RECORDS FOR PROCESSING:
◇ ◇ ◇ ◇ ◇

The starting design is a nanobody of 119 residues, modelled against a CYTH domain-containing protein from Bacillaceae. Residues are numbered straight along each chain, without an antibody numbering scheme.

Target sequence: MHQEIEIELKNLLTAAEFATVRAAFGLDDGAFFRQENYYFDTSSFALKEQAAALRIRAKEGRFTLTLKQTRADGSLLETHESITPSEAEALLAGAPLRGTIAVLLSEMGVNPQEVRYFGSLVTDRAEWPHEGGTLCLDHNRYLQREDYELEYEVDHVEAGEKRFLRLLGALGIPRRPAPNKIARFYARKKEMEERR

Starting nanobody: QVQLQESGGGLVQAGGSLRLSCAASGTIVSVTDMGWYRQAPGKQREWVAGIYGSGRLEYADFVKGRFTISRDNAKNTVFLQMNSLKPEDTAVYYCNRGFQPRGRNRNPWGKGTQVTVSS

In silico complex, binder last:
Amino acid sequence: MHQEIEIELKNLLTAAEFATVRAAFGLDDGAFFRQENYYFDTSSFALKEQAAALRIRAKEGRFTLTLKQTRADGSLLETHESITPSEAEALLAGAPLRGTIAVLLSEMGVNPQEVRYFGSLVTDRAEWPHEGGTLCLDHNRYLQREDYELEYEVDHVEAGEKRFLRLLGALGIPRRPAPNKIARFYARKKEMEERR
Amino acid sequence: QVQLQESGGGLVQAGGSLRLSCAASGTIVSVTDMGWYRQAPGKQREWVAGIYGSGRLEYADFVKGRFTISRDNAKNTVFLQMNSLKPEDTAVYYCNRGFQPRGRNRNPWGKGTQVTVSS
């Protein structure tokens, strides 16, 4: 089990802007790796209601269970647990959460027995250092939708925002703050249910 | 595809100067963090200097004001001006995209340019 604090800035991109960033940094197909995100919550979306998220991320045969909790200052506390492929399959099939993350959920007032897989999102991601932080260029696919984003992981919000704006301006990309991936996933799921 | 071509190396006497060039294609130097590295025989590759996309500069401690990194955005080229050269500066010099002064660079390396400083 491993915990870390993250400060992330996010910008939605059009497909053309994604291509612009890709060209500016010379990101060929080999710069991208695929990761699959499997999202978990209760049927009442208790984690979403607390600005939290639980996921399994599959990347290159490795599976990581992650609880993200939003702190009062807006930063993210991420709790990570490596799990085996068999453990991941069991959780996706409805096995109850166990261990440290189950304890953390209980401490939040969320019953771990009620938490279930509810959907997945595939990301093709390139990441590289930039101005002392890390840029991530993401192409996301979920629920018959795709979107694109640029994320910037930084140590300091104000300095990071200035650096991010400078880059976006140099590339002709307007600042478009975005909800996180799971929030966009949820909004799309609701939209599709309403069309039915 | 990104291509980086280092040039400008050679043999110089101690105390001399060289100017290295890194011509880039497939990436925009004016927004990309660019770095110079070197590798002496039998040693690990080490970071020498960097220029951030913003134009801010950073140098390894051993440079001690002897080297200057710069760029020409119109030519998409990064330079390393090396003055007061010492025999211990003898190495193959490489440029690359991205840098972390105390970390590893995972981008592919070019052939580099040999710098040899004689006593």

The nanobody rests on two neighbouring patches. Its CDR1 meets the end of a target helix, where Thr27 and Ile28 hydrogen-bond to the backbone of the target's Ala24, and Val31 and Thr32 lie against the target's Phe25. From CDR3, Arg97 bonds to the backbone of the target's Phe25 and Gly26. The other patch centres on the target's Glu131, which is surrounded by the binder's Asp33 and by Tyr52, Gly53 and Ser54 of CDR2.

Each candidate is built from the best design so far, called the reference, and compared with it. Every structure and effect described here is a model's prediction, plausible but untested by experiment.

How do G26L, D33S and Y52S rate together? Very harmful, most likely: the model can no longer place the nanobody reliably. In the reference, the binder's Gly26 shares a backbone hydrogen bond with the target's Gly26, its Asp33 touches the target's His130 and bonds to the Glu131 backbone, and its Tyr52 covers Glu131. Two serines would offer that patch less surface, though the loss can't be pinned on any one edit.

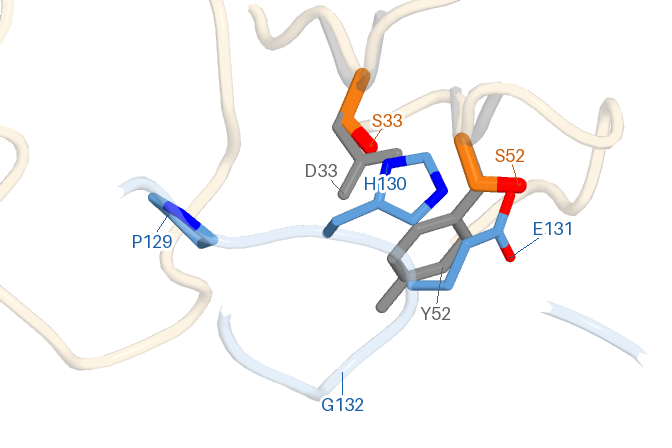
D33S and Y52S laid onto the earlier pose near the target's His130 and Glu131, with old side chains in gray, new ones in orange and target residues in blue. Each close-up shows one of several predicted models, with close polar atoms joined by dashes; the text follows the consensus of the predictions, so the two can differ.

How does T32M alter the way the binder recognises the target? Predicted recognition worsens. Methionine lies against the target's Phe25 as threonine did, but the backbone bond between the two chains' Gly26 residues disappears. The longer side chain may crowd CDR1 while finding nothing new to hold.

◇ ◇ ◇ ◇ ◇

Nothing but the lines from the one containing "The nanobody rests" through the end of the listing is to be output, and those lines are to be output exactly, pictures excluded.

The nanobody rests on two neighbouring patches. Its CDR1 meets the end of a target helix, where Thr27 and Ile28 hydrogen-bond to the backbone of the target's Ala24, and Val31 and Thr32 lie against the target's Phe25. From CDR3, Arg97 bonds to the backbone of the target's Phe25 and Gly26. The other patch centres on the target's Glu131, which is surrounded by the binder's Asp33 and by Tyr52, Gly53 and Ser54 of CDR2.

Each candidate is built from the best design so far, called the reference, and compared with it. Every structure and effect described here is a model's prediction, plausible but untested by experiment.

How do G26L, D33S and Y52S rate together? Very harmful, most likely: the model can no longer place the nanobody reliably. In the reference, the binder's Gly26 shares a backbone hydrogen bond with the target's Gly26, its Asp33 touches the target's His130 and bonds to the Glu131 backbone, and its Tyr52 covers Glu131. Two serines would offer that patch less surface, though the loss can't be pinned on any one edit.

D33S and Y52S laid onto the earlier pose near the target's His130 and Glu131, with old side chains in gray, new ones in orange and target residues in blue. Each close-up shows one of several predicted models, with close polar atoms joined by dashes; the text follows the consensus of the predictions, so the two can differ.

How does T32M alter the way the binder recognises the target? Predicted recognition worsens. Methionine lies against the target's Phe25 as threonine did, but the backbone bond between the two chains' Gly26 residues disappears. The longer side chain may crowd CDR1 while finding nothing new to hold.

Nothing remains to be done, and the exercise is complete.